(Activity): Produce a character-for-character copy of the data below.

#### Extracted information

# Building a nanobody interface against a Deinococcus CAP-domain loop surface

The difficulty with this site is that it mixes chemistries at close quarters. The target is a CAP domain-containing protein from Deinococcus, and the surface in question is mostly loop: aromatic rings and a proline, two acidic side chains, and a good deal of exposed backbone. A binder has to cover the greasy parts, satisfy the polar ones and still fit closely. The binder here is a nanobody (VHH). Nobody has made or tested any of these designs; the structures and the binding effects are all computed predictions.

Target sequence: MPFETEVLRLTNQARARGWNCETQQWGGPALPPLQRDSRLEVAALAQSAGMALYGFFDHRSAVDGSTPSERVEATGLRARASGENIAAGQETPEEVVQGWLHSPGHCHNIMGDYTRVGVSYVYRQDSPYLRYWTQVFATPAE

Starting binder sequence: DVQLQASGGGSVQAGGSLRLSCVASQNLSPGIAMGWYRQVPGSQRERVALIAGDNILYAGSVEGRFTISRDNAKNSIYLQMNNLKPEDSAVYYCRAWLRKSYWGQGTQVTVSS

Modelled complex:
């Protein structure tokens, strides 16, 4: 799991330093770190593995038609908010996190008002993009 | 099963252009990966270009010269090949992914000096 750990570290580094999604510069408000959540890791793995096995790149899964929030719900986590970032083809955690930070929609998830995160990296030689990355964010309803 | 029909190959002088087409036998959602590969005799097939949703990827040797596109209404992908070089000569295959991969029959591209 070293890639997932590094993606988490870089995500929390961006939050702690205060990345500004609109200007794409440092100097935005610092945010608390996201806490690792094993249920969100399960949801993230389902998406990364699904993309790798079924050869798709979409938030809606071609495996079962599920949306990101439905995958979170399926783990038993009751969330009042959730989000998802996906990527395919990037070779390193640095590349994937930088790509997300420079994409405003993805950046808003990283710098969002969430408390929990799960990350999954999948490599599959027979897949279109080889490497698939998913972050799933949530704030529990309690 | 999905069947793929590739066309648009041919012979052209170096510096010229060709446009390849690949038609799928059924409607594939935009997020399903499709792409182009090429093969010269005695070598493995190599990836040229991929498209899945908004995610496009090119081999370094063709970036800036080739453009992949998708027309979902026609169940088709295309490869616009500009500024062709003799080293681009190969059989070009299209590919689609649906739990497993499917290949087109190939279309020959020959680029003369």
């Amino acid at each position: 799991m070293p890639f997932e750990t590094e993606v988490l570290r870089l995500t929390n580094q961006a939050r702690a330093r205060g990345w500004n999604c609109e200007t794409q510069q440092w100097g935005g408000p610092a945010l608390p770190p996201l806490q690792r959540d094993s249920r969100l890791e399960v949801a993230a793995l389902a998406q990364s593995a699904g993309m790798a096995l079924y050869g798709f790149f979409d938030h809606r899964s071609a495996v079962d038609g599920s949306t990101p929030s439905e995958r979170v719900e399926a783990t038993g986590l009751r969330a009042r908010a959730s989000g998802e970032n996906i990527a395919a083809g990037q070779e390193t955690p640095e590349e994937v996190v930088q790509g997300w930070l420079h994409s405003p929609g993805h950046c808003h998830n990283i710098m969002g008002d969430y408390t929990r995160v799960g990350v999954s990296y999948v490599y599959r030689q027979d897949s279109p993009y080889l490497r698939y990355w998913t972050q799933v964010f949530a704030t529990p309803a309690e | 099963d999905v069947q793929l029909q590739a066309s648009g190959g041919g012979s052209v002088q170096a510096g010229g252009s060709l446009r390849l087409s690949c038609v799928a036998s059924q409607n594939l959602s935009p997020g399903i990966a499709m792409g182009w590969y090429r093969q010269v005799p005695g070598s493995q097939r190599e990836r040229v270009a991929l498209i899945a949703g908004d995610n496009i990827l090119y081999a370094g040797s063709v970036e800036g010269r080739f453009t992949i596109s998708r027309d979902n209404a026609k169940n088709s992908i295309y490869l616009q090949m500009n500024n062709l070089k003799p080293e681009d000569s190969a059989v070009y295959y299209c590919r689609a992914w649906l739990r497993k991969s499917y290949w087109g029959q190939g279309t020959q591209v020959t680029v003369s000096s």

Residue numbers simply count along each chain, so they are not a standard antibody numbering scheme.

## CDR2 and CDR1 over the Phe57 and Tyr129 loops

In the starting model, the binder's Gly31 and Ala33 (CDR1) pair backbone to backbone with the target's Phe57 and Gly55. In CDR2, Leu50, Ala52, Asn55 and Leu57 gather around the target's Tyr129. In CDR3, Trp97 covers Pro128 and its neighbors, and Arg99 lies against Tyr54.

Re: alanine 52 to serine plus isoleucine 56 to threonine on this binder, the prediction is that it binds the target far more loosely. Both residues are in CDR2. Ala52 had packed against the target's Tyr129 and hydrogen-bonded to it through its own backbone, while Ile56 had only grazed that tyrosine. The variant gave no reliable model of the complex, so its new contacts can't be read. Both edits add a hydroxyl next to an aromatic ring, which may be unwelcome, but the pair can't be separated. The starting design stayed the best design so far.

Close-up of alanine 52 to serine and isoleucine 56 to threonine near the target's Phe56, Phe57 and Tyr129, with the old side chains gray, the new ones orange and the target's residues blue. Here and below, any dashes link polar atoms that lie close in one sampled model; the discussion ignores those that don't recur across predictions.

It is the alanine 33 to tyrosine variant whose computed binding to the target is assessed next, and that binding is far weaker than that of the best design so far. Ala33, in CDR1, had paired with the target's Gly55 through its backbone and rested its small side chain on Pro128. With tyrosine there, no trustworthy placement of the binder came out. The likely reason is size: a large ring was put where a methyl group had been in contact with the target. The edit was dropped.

########

(Response for this exercise):
# Building a nanobody interface against a Deinococcus CAP-domain loop surface

The difficulty with this site is that it mixes chemistries at close quarters. The target is a CAP domain-containing protein from Deinococcus, and the surface in question is mostly loop: aromatic rings and a proline, two acidic side chains, and a good deal of exposed backbone. A binder has to cover the greasy parts, satisfy the polar ones and still fit closely. The binder here is a nanobody (VHH). Nobody has made or tested any of these designs; the structures and the binding effects are all computed predictions.

Target sequence: MPFETEVLRLTNQARARGWNCETQQWGGPALPPLQRDSRLEVAALAQSAGMALYGFFDHRSAVDGSTPSERVEATGLRARASGENIAAGQETPEEVVQGWLHSPGHCHNIMGDYTRVGVSYVYRQDSPYLRYWTQVFATPAE

Starting binder sequence: DVQLQASGGGSVQAGGSLRLSCVASQNLSPGIAMGWYRQVPGSQRERVALIAGDNILYAGSVEGRFTISRDNAKNSIYLQMNNLKPEDSAVYYCRAWLRKSYWGQGTQVTVSS

Modelled complex:
């Protein structure tokens, strides 16, 4: 799991330093770190593995038609908010996190008002993009 | 099963252009990966270009010269090949992914000096 750990570290580094999604510069408000959540890791793995096995790149899964929030719900986590970032083809955690930070929609998830995160990296030689990355964010309803 | 029909190959002088087409036998959602590969005799097939949703990827040797596109209404992908070089000569295959991969029959591209 070293890639997932590094993606988490870089995500929390961006939050702690205060990345500004609109200007794409440092100097935005610092945010608390996201806490690792094993249920969100399960949801993230389902998406990364699904993309790798079924050869798709979409938030809606071609495996079962599920949306990101439905995958979170399926783990038993009751969330009042959730989000998802996906990527395919990037070779390193640095590349994937930088790509997300420079994409405003993805950046808003990283710098969002969430408390929990799960990350999954999948490599599959027979897949279109080889490497698939998913972050799933949530704030529990309690 | 999905069947793929590739066309648009041919012979052209170096510096010229060709446009390849690949038609799928059924409607594939935009997020399903499709792409182009090429093969010269005695070598493995190599990836040229991929498209899945908004995610496009090119081999370094063709970036800036080739453009992949998708027309979902026609169940088709295309490869616009500009500024062709003799080293681009190969059989070009299209590919689609649906739990497993499917290949087109190939279309020959020959680029003369």
């Amino acid at each position: 799991m070293p890639f997932e750990t590094e993606v988490l570290r870089l995500t929390n580094q961006a939050r702690a330093r205060g990345w500004n999604c609109e200007t794409q510069q440092w100097g935005g408000p610092a945010l608390p770190p996201l806490q690792r959540d094993s249920r969100l890791e399960v949801a993230a793995l389902a998406q990364s593995a699904g993309m790798a096995l079924y050869g798709f790149f979409d938030h809606r899964s071609a495996v079962d038609g599920s949306t990101p929030s439905e995958r979170v719900e399926a783990t038993g986590l009751r969330a009042r908010a959730s989000g998802e970032n996906i990527a395919a083809g990037q070779e390193t955690p640095e590349e994937v996190v930088q790509g997300w930070l420079h994409s405003p929609g993805h950046c808003h998830n990283i710098m969002g008002d969430y408390t929990r995160v799960g990350v999954s990296y999948v490599y599959r030689q027979d897949s279109p993009y080889l490497r698939y990355w998913t972050q799933v964010f949530a704030t529990p309803a309690e | 099963d999905v069947q793929l029909q590739a066309s648009g190959g041919g012979s052209v002088q170096a510096g010229g252009s060709l446009r390849l087409s690949c038609v799928a036998s059924q409607n594939l959602s935009p997020g399903i990966a499709m792409g182009w590969y090429r093969q010269v005799p005695g070598s493995q097939r190599e990836r040229v270009a991929l498209i899945a949703g908004d995610n496009i990827l090119y081999a370094g040797s063709v970036e800036g010269r080739f453009t992949i596109s998708r027309d979902n209404a026609k169940n088709s992908i295309y490869l616009q090949m500009n500024n062709l070089k003799p080293e681009d000569s190969a059989v070009y295959y299209c590919r689609a992914w649906l739990r497993k991969s499917y290949w087109g029959q190939g279309t020959q591209v020959t680029v003369s000096s």

Residue numbers simply count along each chain, so they are not a standard antibody numbering scheme.

## CDR2 and CDR1 over the Phe57 and Tyr129 loops

In the starting model, the binder's Gly31 and Ala33 (CDR1) pair backbone to backbone with the target's Phe57 and Gly55. In CDR2, Leu50, Ala52, Asn55 and Leu57 gather around the target's Tyr129. In CDR3, Trp97 covers Pro128 and its neighbors, and Arg99 lies against Tyr54.

Re: alanine 52 to serine plus isoleucine 56 to threonine on this binder, the prediction is that it binds the target far more loosely. Both residues are in CDR2. Ala52 had packed against the target's Tyr129 and hydrogen-bonded to it through its own backbone, while Ile56 had only grazed that tyrosine. The variant gave no reliable model of the complex, so its new contacts can't be read. Both edits add a hydroxyl next to an aromatic ring, which may be unwelcome, but the pair can't be separated. The starting design stayed the best design so far.

Close-up of alanine 52 to serine and isoleucine 56 to threonine near the target's Phe56, Phe57 and Tyr129, with the old side chains gray, the new ones orange and the target's residues blue. Here and below, any dashes link polar atoms that lie close in one sampled model; the discussion ignores those that don't recur across predictions.

It is the alanine 33 to tyrosine variant whose computed binding to the target is assessed next, and that binding is far weaker than that of the best design so far. Ala33, in CDR1, had paired with the target's Gly55 through its backbone and rested its small side chain on Pro128. With tyrosine there, no trustworthy placement of the binder came out. The likely reason is size: a large ring was put where a methyl group had been in contact with the target. The edit was dropped.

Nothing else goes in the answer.